Introduction Partial duplications involving chromosome 2p are rare genomic events associated with variable phenotypic outcomes, ranging from craniofacial abnormalities, organ malformations to developmental delays. Prenatal identification of such duplications has become increasingly common with advances in chromosomal microarray technology, but predicting postnatal manifestations remains challenging. This report presents a de novo 32 Mb duplication of 2p21p24.3, detected prenatally, in a male infant who demonstrated unique clinical features and multisystem involvement postnatally. Case Presentation A 29-year-old pregnant female was referred for genetic evaluation following prenatal detection of flat nasal bridge, frontal bossing, short extremities, small penis and suspected hypospadias. Chromosomal microarray analysis revealed a 32 Mb duplication of 2p21p24.3, confirmed as de novo by parental testing. Postnatally novel features such as subglottic hemangioma, preauricular pit, and behavioral symptoms related to facial contact were noted. Growth delay, craniofacial dysmorphism, congenital heart defects, and genital anomalies were also observed. A multidisciplinary approach involving clinical genetics was critical for addressing the patient’s complex medical needs. Despite ongoing supportive care, the patient continues facing significant developmental and medical challenges, underscoring the need for long-term follow-up as well as genotype-phenotype correlations. Conclusion This case broadens the clinical spectrum of partial trisomy 2p by documenting unique features, including subglottic hemangioma, behavioral symptoms and preauricular pit. It highlights the value of integrating prenatal diagnostics with detailed postnatal phenotypic assessment to improve understanding of genotype-phenotype correlations in rare chromosomal duplications.
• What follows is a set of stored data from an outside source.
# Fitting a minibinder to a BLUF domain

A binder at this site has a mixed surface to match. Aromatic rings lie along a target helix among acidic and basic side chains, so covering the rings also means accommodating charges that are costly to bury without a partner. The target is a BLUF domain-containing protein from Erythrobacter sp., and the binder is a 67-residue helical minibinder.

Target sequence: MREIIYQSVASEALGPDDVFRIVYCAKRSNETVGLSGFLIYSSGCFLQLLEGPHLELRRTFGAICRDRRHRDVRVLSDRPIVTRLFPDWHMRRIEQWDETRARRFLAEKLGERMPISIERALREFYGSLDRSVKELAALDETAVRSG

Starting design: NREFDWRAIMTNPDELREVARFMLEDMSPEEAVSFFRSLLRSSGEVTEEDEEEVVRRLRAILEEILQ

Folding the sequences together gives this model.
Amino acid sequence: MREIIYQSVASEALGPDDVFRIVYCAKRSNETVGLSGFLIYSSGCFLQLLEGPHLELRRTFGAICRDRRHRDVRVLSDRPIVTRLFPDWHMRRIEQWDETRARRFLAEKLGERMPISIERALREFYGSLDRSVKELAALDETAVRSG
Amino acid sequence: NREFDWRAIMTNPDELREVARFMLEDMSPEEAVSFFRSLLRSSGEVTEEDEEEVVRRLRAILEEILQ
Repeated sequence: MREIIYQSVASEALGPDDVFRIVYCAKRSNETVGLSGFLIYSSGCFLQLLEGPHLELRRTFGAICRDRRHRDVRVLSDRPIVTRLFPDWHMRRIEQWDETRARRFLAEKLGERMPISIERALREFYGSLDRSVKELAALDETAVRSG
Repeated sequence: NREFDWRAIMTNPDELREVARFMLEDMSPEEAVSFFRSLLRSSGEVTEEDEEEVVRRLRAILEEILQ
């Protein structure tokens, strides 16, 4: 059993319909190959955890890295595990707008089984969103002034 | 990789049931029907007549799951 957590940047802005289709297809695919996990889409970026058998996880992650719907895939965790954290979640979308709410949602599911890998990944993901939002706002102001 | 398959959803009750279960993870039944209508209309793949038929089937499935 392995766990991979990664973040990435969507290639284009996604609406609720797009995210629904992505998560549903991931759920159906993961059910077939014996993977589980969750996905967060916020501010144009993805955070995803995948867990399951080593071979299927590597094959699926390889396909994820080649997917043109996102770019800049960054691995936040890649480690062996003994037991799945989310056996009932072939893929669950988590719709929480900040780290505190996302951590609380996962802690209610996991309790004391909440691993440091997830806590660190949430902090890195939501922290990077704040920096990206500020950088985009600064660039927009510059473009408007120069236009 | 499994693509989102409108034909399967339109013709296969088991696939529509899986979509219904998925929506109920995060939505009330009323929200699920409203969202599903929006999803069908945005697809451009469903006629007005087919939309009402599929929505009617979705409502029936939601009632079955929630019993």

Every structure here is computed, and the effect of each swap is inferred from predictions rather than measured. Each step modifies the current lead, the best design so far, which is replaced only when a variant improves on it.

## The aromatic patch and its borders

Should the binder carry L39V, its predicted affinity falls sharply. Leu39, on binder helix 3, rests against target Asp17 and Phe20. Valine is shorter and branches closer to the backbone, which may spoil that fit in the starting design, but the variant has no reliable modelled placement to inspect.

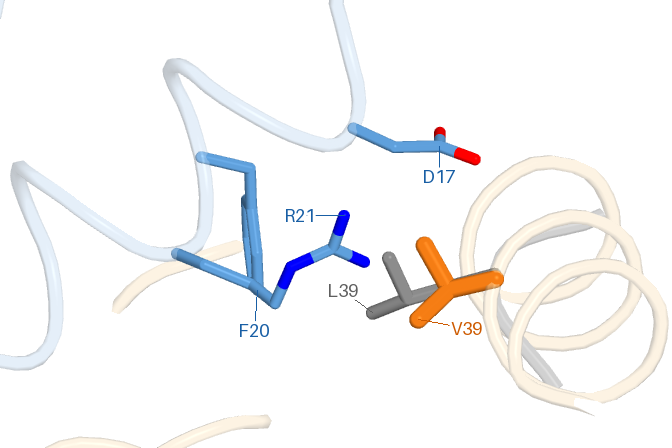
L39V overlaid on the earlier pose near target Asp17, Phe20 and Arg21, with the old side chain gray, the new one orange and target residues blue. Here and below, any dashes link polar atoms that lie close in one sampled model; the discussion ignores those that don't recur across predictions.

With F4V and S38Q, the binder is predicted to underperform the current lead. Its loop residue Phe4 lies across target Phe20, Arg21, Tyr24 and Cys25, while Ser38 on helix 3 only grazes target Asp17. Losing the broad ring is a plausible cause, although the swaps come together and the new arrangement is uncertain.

Although the PPP1CB gene within the region is might considered a plausible candidate for explaining the some of the patient’s cardinal features, dysmorphism(prominent forehead, preauricular ear pits, low-set, posteriorly rotated ears), cardiac-neurological problems, other genes associated with defined syndromes—whose clinical manifestations overlap to varying degrees—were also considered as potential contributors to the clinical picture, such as MYCN, DNMT3A, DPYSL5, and SOS1. These insights can aid clinicians in genetic counseling, anticipatory guidance, and management of similar cases in the future.